Ministers Sanna Marin (left), Antti Kurvinen and Annika Saarikko attended a question-time debate in the Finnish Parliament in October 2021. Both Marin and Saarikko have mentioned income tax cuts as a possible measure to bolster the purchasing power of consumers in the face of rapid inflation. (Antti Aimo-Koivisto – Lehtikuva)


ECONOMISTS in Finland have reiterated their reservations about the tax cuts floated by policy-makers as a cure for soaring consumer prices, writes YLE.

Minister of Finance Annika Saarikko (Centre) has repeatedly suggested that lowering the income tax would be a means to alleviate the difficulties of consumers. Prime Minister Sanna Marin (SDP) revealed last week that the government will mull over tax cuts especially for low and middle-income earners in the autumn.

The National Coalition, meanwhile, has called for tax cuts worth billions of euros.

Economists interviewed by the public broadcasting company, however, warn that lowering the income tax in an attempt to help consumers to cope with the inflationary environment could be counter-intuitive.

“When inflation is high, tax cuts can accelerate it further,” summed up Sanna Kurronen, the chief economist at Finnish Business and Policy Forum (Eva).

Another factor to consider is the economic uncertainty created by the Russian invasion of Ukraine. Olli-Pekka Ruuskanen, the research director at Pellervo Economic Research, viewed that an income tax cut would unlikely succeed in boosting private consumption amid the prevalent uncertainty.

“Even if you lowered the income tax, it wouldn’t necessary be channelled into consumption because households are worried about the future and would definitely save most of their income,” he explained to YLE.

It is also difficult to design the cuts in a way that benefits the low-income earners who have been hit the hardest by the rise in food and energy prices.

“Lowering the income tax isn’t the best way to improve purchasing power because it’d also affect middle-income and rich people, including the super rich. This would handicap the public economy and that isn’t desirable,” said Anni Marttinen, the chief economist at the Finnish Federation for Social Affairs and Health (SOSTE).

The income tax cut could be re-considered once the economic outlook has changed, according to Kurronen. “When it looks like inflation is slowing down and economic growth starts to lose momentum, that’s the right time to lower income taxes as a stimulus measure.”

Both Marin and Saarikko referred to the labour market situation and, more specifically, the need to refrain from agreeing on excessive pay increases in justifying the tax cuts.

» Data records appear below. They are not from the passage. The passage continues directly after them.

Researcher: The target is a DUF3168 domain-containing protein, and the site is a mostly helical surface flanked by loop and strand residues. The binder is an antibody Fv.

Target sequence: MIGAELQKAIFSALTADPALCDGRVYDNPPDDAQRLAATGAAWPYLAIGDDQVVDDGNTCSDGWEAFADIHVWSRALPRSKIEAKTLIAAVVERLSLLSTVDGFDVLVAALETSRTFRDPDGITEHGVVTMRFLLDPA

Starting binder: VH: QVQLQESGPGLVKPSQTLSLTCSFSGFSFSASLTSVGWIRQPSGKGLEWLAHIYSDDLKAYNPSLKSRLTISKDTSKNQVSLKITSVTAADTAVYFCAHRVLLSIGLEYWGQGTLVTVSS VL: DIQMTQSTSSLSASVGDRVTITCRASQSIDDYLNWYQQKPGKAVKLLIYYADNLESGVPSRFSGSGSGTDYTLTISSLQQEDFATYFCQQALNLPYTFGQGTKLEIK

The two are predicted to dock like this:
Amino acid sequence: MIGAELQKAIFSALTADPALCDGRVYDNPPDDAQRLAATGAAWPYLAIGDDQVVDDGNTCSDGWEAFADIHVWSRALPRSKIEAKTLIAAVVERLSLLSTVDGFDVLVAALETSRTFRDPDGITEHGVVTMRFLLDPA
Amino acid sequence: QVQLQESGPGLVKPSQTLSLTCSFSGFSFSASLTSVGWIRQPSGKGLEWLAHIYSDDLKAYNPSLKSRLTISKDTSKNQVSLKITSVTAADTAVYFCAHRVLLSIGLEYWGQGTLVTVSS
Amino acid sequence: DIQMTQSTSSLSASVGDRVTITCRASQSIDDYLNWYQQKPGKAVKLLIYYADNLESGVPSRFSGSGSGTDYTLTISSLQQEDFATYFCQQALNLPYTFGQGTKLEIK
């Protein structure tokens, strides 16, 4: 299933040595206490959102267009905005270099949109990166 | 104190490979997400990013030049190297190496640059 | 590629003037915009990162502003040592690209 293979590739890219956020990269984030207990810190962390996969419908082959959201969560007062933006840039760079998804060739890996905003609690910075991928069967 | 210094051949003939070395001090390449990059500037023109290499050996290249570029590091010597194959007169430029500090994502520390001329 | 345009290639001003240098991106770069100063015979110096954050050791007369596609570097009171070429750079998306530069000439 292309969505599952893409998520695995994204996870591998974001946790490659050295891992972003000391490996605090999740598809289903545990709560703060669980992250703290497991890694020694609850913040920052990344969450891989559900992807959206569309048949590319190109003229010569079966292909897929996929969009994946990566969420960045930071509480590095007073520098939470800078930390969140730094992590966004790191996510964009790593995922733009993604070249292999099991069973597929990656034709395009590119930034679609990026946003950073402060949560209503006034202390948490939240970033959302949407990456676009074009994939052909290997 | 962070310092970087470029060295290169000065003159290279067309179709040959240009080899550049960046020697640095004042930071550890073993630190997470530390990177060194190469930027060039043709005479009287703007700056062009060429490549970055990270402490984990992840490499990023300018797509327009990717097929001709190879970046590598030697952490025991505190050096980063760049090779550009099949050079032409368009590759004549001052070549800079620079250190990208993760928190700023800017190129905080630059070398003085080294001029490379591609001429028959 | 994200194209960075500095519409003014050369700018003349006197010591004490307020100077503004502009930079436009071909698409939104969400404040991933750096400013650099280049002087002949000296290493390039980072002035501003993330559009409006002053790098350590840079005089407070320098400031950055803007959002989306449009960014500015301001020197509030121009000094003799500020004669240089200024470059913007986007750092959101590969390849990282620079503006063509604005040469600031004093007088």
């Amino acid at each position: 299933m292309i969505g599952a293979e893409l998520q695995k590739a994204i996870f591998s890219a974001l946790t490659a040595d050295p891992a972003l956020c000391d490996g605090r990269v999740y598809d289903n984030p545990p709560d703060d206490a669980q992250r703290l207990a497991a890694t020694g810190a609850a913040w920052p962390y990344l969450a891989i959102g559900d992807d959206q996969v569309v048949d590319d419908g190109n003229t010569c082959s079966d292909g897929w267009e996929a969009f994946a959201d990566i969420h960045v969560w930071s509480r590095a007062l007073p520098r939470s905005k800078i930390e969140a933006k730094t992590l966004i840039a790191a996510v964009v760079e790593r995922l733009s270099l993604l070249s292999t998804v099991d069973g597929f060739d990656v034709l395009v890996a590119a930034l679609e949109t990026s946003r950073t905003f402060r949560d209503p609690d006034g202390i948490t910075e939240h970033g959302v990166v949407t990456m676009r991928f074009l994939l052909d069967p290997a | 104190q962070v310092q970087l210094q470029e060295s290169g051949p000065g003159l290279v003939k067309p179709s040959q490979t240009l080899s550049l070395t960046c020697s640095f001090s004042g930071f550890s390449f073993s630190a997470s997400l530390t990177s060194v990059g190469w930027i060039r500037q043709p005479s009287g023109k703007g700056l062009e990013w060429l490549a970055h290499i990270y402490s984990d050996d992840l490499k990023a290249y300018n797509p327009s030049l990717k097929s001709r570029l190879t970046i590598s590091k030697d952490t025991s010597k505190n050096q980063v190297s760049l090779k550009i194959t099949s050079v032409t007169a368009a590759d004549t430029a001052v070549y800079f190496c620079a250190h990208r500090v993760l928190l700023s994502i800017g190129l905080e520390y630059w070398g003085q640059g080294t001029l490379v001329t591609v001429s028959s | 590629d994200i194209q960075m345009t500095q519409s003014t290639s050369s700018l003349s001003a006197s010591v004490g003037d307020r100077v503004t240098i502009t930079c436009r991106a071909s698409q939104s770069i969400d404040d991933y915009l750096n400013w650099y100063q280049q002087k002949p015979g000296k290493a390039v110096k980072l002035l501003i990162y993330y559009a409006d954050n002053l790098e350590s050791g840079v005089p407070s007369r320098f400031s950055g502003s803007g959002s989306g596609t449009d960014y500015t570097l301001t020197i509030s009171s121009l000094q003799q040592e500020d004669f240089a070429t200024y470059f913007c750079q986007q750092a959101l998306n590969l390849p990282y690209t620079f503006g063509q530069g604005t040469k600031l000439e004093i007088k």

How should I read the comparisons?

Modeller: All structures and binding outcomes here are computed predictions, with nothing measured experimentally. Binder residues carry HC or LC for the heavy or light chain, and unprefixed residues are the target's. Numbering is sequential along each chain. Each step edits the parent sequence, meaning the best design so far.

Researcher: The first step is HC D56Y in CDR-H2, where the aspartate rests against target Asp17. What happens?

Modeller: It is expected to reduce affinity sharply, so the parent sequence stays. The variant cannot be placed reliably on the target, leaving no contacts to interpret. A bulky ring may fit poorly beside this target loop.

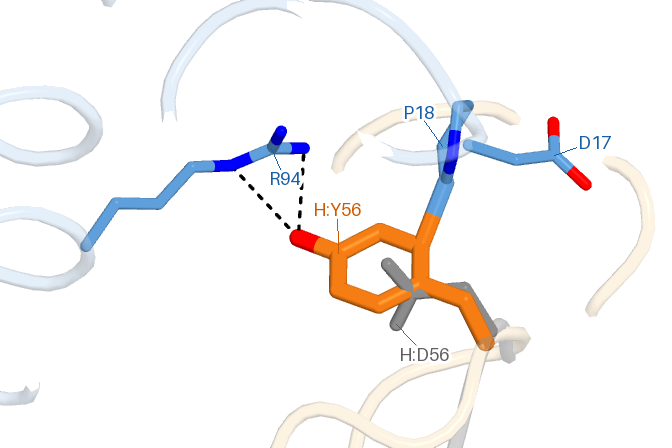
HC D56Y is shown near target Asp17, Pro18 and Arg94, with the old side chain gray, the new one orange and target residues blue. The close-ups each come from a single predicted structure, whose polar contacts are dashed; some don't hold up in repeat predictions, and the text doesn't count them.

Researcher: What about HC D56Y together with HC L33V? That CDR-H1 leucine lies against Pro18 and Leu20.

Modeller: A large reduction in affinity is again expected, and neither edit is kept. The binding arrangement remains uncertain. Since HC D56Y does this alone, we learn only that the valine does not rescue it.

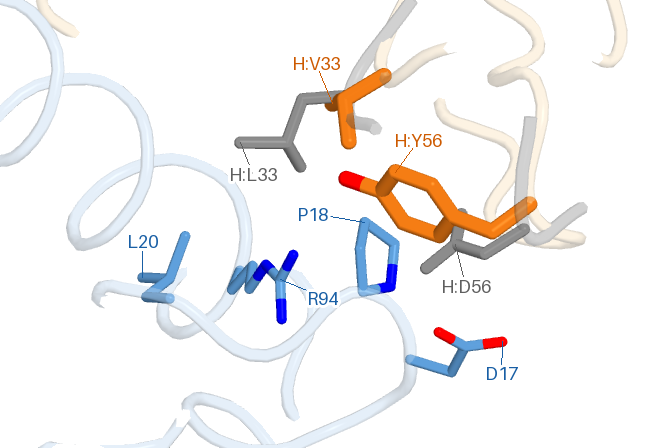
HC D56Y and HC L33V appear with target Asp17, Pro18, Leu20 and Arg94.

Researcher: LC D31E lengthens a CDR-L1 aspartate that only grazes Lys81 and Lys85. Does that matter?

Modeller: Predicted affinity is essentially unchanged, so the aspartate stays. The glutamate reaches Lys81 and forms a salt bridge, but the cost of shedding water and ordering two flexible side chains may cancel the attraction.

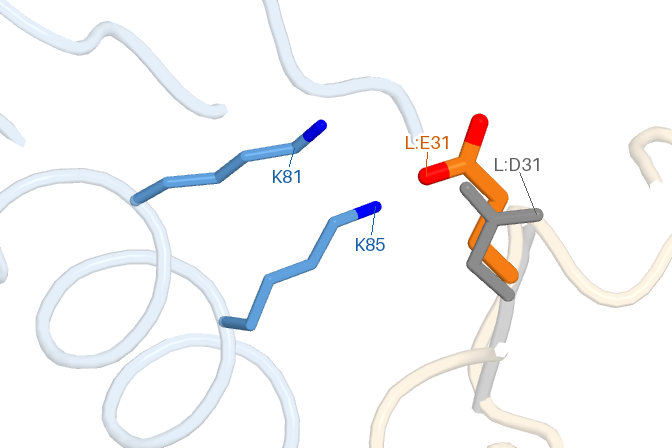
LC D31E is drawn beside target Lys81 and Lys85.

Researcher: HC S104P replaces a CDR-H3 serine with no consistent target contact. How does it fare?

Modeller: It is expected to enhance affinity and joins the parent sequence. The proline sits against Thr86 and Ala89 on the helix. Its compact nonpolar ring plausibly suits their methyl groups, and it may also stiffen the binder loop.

“There are concerns that the acceleration of inflation could spread to the whole economy through pay increases. An income tax cut is not the most straightforward tool to tackle this because there are no guarantees that there wouldn’t still be high pay increases,” Ruuskanen commented to YLE.

The economists stressed that the tools to tackle the rising cost of living should be such that do not accelerate inflation, such as making index-based increases in social security benefits. The Finnish government has already announced it will make index-based adjustments to social security ahead of schedule, effectively promising increases in benefits such as unemployment security, guarantee pension and student financial aid for over 18-year-olds living independently.

“One of the best ways is making these index-based increases in basic security for people who are suffering the most and then, if that isn’t enough, considering some kind of additional support,” said Marttinen.

The government, ultimately, has limited options at its disposal to rein in the surge in consumer prices, given that it is a consequence of various factors. Russia’s war in Ukraine inevitably has an impact on prices, reminded Ruuskanen.

“There’s one solution to the rise in energy prices and indirect solution to the rise in food prices: ending the war in Ukraine,” he said.